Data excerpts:
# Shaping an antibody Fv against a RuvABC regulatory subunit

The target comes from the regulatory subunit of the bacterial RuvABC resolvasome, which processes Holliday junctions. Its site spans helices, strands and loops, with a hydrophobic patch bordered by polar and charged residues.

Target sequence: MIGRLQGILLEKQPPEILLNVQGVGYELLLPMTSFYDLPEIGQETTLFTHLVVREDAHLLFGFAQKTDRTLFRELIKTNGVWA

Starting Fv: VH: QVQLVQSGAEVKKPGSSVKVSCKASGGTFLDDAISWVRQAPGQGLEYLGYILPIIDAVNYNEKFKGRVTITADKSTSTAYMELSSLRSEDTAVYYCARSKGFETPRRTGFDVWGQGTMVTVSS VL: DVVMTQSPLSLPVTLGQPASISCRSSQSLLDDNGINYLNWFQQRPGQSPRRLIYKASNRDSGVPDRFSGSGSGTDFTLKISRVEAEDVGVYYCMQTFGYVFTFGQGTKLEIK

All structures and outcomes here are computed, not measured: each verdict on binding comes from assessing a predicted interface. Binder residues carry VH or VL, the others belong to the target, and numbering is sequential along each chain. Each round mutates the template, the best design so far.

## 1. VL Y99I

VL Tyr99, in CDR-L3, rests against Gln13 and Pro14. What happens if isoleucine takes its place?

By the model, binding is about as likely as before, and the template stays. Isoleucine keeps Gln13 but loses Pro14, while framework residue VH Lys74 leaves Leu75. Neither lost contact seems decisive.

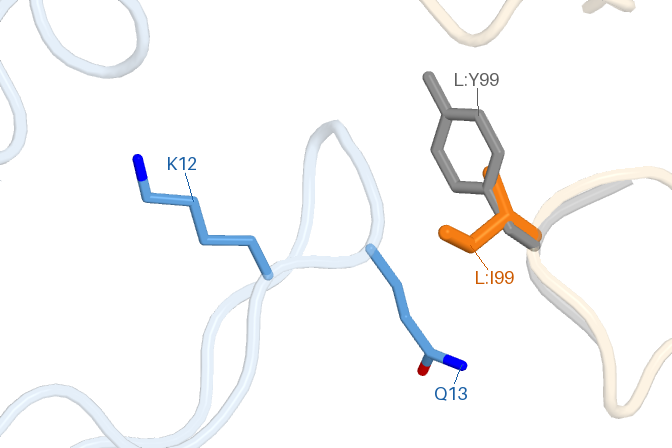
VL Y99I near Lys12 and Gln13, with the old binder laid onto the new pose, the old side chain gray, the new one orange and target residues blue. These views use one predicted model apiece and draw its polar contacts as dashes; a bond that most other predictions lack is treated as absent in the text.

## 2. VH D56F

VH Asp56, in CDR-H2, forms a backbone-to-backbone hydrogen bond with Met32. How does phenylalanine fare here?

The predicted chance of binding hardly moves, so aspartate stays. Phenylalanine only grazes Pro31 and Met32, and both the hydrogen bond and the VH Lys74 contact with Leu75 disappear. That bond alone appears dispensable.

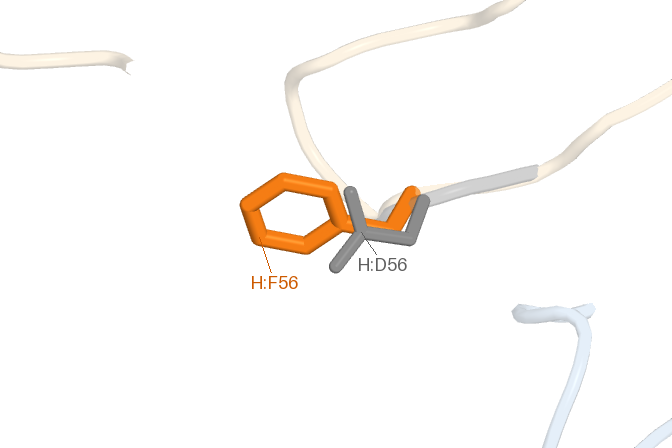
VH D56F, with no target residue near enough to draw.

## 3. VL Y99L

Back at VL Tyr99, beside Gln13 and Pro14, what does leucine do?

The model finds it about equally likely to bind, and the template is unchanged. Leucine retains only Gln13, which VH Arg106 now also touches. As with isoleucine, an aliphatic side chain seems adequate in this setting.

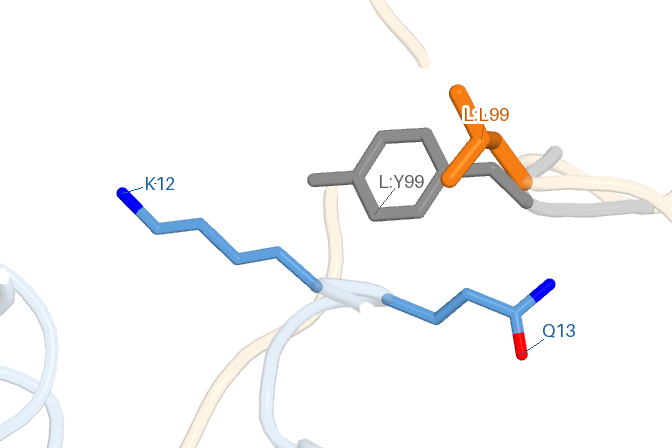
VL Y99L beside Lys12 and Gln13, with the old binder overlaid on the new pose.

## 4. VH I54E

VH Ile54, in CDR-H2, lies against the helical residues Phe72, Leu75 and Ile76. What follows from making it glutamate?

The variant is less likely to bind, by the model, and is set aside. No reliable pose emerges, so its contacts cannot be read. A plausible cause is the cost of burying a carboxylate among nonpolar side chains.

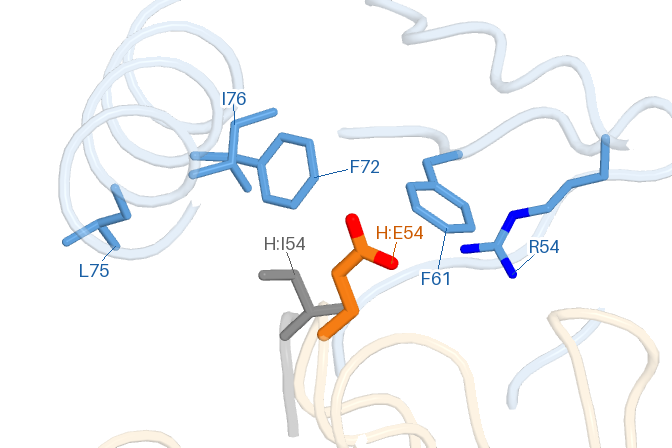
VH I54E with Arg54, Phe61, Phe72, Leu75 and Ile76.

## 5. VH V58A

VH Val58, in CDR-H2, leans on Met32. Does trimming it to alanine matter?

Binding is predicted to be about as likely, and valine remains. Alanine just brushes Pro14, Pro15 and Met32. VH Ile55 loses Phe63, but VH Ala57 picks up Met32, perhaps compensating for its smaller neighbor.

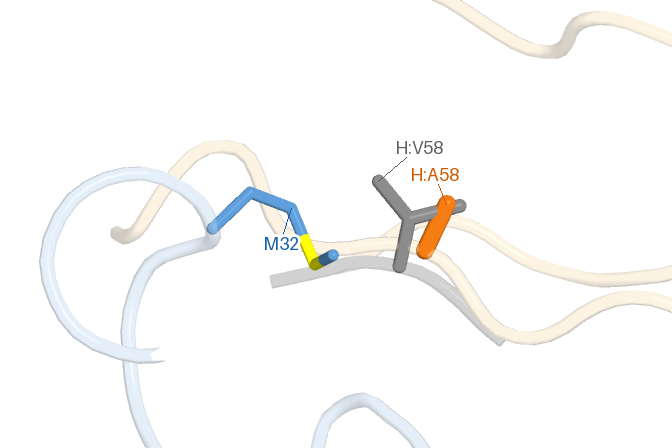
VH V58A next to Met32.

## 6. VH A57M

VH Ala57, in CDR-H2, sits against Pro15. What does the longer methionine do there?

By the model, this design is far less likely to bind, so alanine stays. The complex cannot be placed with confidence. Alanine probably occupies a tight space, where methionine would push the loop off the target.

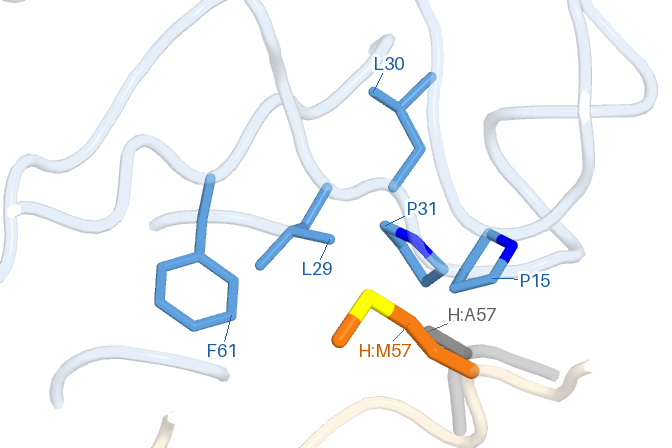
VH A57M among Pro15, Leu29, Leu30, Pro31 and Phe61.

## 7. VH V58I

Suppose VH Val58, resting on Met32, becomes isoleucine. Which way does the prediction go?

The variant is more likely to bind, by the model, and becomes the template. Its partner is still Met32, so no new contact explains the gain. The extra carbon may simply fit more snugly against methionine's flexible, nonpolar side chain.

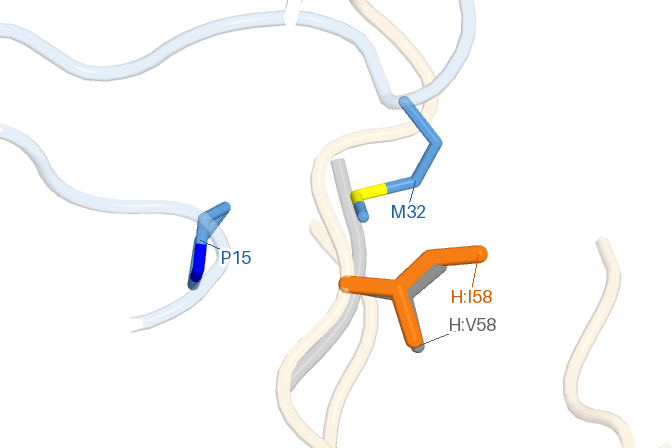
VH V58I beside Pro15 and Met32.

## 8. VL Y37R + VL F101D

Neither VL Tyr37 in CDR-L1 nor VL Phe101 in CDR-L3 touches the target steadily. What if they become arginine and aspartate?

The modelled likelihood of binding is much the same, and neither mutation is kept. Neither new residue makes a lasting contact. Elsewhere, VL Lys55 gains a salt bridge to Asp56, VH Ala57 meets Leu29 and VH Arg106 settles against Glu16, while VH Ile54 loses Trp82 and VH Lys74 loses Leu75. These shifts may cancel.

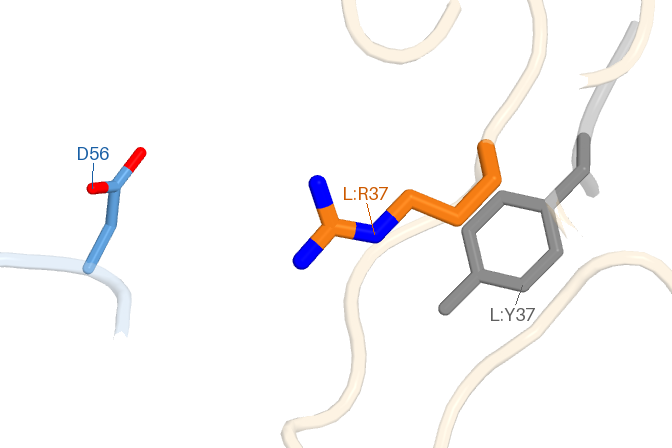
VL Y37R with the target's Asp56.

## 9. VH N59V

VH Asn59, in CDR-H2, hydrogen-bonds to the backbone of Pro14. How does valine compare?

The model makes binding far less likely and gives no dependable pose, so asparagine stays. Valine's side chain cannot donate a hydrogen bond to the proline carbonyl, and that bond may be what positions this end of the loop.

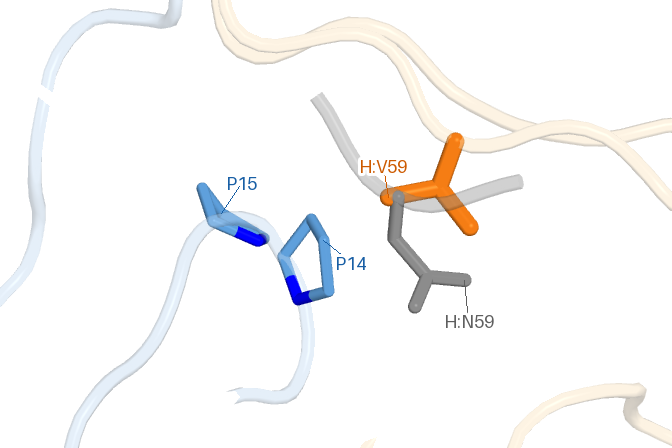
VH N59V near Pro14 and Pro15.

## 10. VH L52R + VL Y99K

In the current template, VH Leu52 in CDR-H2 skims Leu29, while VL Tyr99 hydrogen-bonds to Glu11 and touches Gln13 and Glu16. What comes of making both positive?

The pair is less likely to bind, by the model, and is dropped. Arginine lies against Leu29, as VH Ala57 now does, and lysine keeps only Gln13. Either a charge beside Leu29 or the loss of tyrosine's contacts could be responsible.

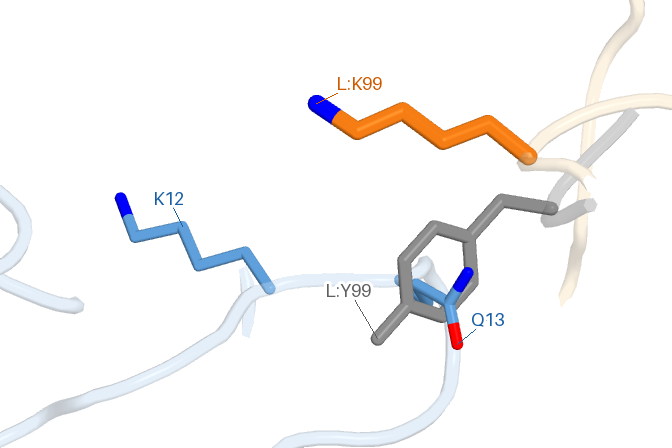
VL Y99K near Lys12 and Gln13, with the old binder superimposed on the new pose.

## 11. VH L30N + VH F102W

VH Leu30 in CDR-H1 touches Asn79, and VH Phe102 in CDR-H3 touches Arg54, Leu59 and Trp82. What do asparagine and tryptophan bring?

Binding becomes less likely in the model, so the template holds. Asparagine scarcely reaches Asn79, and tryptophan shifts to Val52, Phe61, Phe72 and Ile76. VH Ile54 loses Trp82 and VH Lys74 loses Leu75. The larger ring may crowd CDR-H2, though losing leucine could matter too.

**EXERCISE DESCRIPTION**
Whenever the word "regulatory" occurs in a line above, copy that line.

**SOLUTION FOR THIS PROBLEM**
# Shaping an antibody Fv against a RuvABC regulatory subunit
The target comes from the regulatory subunit of the bacterial RuvABC resolvasome, which processes Holliday junctions. Its site spans helices, strands and loops, with a hydrophobic patch bordered by polar and charged residues.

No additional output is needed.